Grupos de springbreakers toman un baño de sol en el malecón, tras llegar con otros turistas de EE.UU. en el crucero Elation, que retornará en 10 días en plena temporada de las vacaciones de primavera

PROGRESO.- A 10 días que comience la primavera, ayer llegaron a este puerto los primeros springbreakers a bordo del crucero Carnival Elation, que procedente de Nueva Orleans, Estados Unidos, atracó a las 6:30 de la mañana en la terminal remota.

Poco más de mil jóvenes turistas dieron rienda suelta a la diversión en las playas, donde a las 12:30 horas lloviznó por 15 minutos.

Aunque no tanto como lo hacen en Cancún y otros destinos turísticos que visitan, los jóvenes consumieron bebidas alcohólicas, algunos sentados en los camastros o recorriendo la playa.

-Son los springbreakers, estos compran después del mediodía cuando ya estén por regresar al barco y ya estén medio ebrios -dijo Ricardo Pérez Medina, vendedor de artesanías.
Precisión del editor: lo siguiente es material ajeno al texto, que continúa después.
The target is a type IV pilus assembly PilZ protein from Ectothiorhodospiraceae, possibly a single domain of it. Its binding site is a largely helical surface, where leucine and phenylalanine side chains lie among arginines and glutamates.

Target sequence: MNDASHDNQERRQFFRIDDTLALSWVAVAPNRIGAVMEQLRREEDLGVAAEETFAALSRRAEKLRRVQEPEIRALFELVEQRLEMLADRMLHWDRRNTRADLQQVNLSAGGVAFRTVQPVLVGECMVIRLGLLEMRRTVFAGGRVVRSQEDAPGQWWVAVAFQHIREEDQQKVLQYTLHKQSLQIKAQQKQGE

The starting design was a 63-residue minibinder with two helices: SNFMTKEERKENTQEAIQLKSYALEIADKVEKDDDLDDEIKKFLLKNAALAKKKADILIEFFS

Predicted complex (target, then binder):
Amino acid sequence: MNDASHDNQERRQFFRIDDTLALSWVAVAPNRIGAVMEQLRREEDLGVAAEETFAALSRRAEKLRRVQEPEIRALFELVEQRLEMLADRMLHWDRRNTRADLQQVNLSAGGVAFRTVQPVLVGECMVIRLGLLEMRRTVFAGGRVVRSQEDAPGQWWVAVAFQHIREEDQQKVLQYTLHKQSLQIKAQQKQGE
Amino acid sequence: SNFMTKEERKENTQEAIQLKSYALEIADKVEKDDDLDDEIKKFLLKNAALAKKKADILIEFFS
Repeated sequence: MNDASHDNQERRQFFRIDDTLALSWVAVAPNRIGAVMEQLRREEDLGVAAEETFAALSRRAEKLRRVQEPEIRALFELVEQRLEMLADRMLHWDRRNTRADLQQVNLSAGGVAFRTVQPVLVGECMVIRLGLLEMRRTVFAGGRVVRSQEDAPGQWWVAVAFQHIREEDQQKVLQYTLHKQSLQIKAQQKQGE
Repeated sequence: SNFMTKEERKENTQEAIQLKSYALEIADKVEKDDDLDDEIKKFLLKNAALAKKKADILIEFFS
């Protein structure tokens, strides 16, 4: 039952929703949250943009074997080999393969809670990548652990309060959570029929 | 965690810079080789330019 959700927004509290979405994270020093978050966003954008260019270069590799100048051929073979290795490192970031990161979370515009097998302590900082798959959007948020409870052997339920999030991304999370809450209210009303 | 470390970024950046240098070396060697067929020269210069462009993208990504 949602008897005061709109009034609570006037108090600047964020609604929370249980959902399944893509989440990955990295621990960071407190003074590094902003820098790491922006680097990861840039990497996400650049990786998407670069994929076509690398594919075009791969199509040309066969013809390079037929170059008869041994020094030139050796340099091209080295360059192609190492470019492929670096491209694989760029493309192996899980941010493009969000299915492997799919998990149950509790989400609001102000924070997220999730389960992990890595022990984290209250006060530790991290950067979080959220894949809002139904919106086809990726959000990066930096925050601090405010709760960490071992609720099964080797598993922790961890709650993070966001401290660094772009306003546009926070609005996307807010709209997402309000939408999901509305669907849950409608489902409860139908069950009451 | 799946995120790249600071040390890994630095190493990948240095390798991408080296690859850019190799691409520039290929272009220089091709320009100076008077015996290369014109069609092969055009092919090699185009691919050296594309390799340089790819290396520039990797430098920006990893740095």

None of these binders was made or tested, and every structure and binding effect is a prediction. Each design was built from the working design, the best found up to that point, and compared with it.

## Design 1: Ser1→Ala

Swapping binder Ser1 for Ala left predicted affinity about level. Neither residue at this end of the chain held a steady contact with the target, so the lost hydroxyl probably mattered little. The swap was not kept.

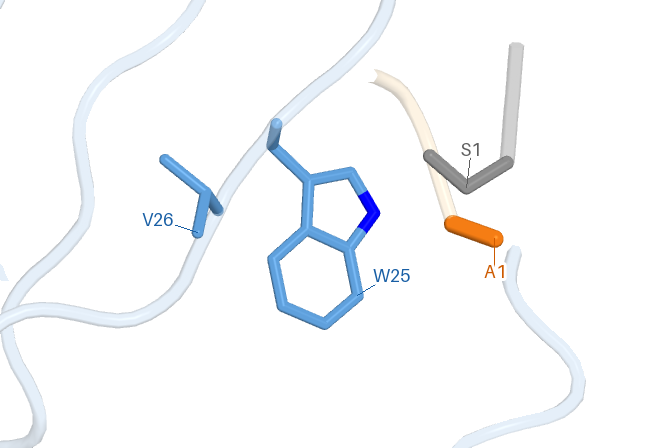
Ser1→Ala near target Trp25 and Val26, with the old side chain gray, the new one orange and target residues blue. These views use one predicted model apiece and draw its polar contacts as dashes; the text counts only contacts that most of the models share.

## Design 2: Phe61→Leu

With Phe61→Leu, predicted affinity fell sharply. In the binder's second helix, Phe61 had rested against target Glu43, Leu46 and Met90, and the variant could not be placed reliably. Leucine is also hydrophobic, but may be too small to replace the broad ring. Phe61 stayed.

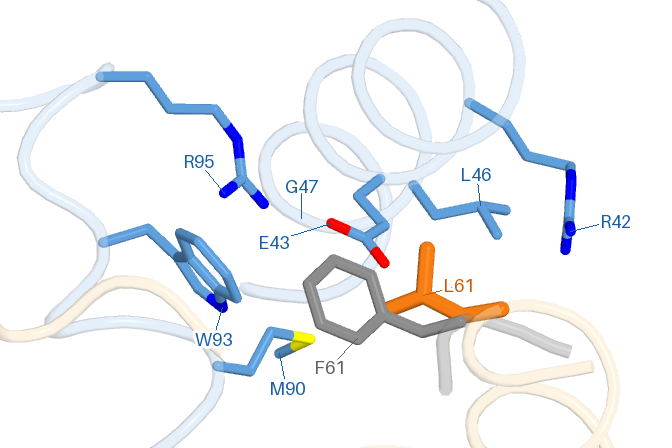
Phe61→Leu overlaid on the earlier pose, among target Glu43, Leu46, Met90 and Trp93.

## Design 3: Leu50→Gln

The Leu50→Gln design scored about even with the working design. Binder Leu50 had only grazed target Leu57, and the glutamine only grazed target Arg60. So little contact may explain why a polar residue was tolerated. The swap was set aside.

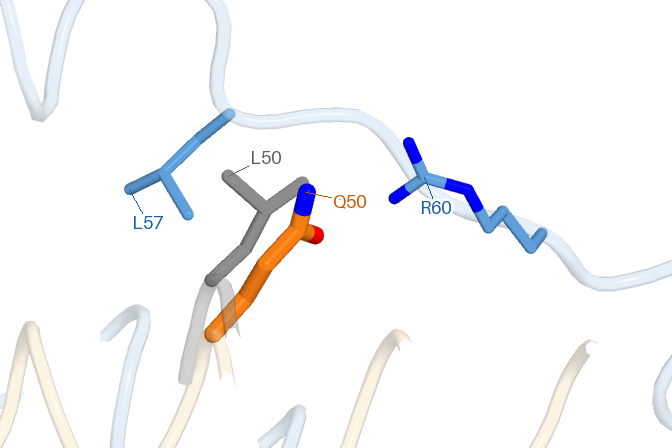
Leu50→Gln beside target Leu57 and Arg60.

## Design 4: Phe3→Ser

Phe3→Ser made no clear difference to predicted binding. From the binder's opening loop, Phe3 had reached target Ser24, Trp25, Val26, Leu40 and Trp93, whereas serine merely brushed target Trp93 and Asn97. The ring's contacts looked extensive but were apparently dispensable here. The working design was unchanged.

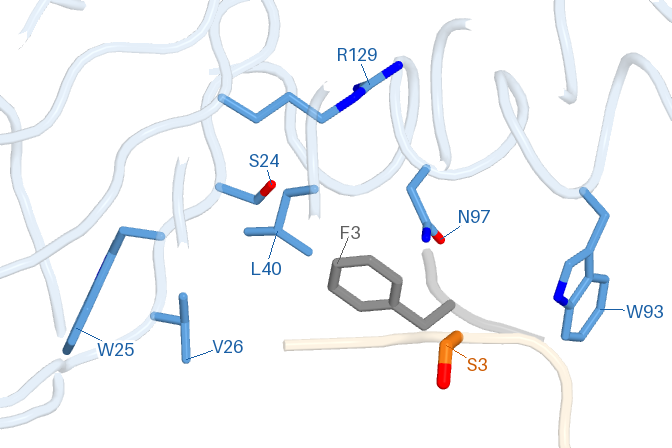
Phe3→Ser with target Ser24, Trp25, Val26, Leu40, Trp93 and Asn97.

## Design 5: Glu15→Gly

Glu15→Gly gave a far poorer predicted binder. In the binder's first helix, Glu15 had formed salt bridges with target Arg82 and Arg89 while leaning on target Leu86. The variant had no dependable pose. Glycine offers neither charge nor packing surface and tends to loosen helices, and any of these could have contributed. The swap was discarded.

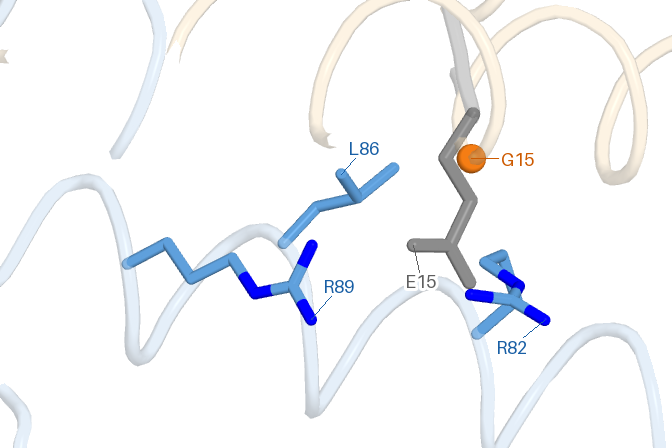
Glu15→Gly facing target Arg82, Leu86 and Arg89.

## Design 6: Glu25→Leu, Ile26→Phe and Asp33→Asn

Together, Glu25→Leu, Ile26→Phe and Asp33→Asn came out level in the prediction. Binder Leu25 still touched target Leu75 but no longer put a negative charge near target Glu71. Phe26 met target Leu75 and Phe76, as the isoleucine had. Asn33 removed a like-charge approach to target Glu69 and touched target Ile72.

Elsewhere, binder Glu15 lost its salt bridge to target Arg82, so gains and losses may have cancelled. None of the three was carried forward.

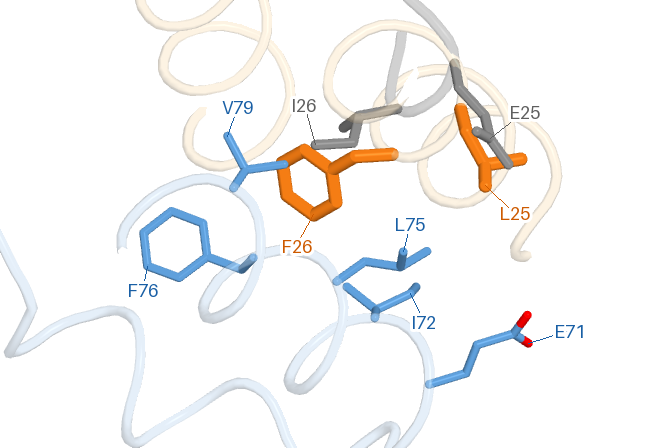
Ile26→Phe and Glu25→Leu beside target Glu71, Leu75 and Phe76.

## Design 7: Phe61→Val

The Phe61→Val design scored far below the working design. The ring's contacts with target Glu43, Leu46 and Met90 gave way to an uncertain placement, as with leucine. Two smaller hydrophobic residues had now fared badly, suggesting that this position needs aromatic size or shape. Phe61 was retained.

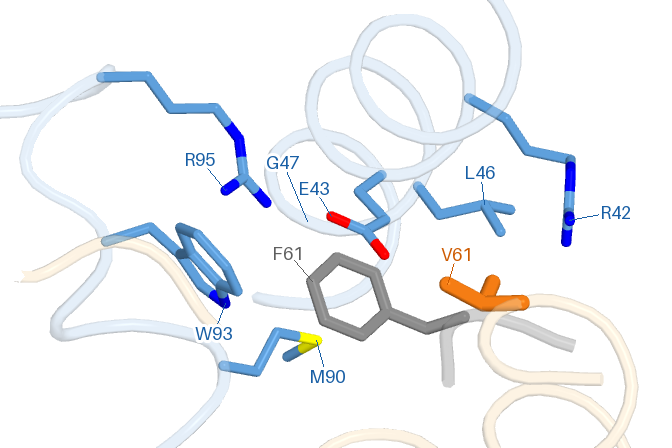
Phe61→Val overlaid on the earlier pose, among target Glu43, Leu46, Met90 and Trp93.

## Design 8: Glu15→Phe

-Dentro de 10 días, cuando retorne el Elation en el inicio de la primavera, de seguro vendrán más springbreakers, que acá se les ve calmados, pero en Cozumel y otros puertos del Caribe, es otra cosa -contrastó Pérez Medina, quien también viaja a Cancún y Cozumel a vender hamacas y otras artesanías.

El turismo juvenil se concentró a un costado del muelle de madera y en un tramo de 200 metros donde está la estatua de Juan Miguel Castro y hay restaurantes con servicio en las palapas de la playa del malecón.

Se divirtieron con voleibol playero y con playeras mojadas en concursos de baile que se hicieron en la playa.

Con vasos de cerveza y cocteles, los jóvenes recorrieron el malecón y pasearon en “bananas” y motos acuáticas.

Otros pagaron por un peinado, compraron artesanías a chiapanecas o, convencidas por las masajistas que las abordaron en el malecón, contrataron un masaje.

Grupos de jóvenes turistas se tomaron fotos y posaron para fotógrafos aficionados que recorrían la playa.

El día de crucero fue mejor que los dos anteriores, ya que hubo ventas en los puestos del tianguis artesanal y paseos en el carrito turístico.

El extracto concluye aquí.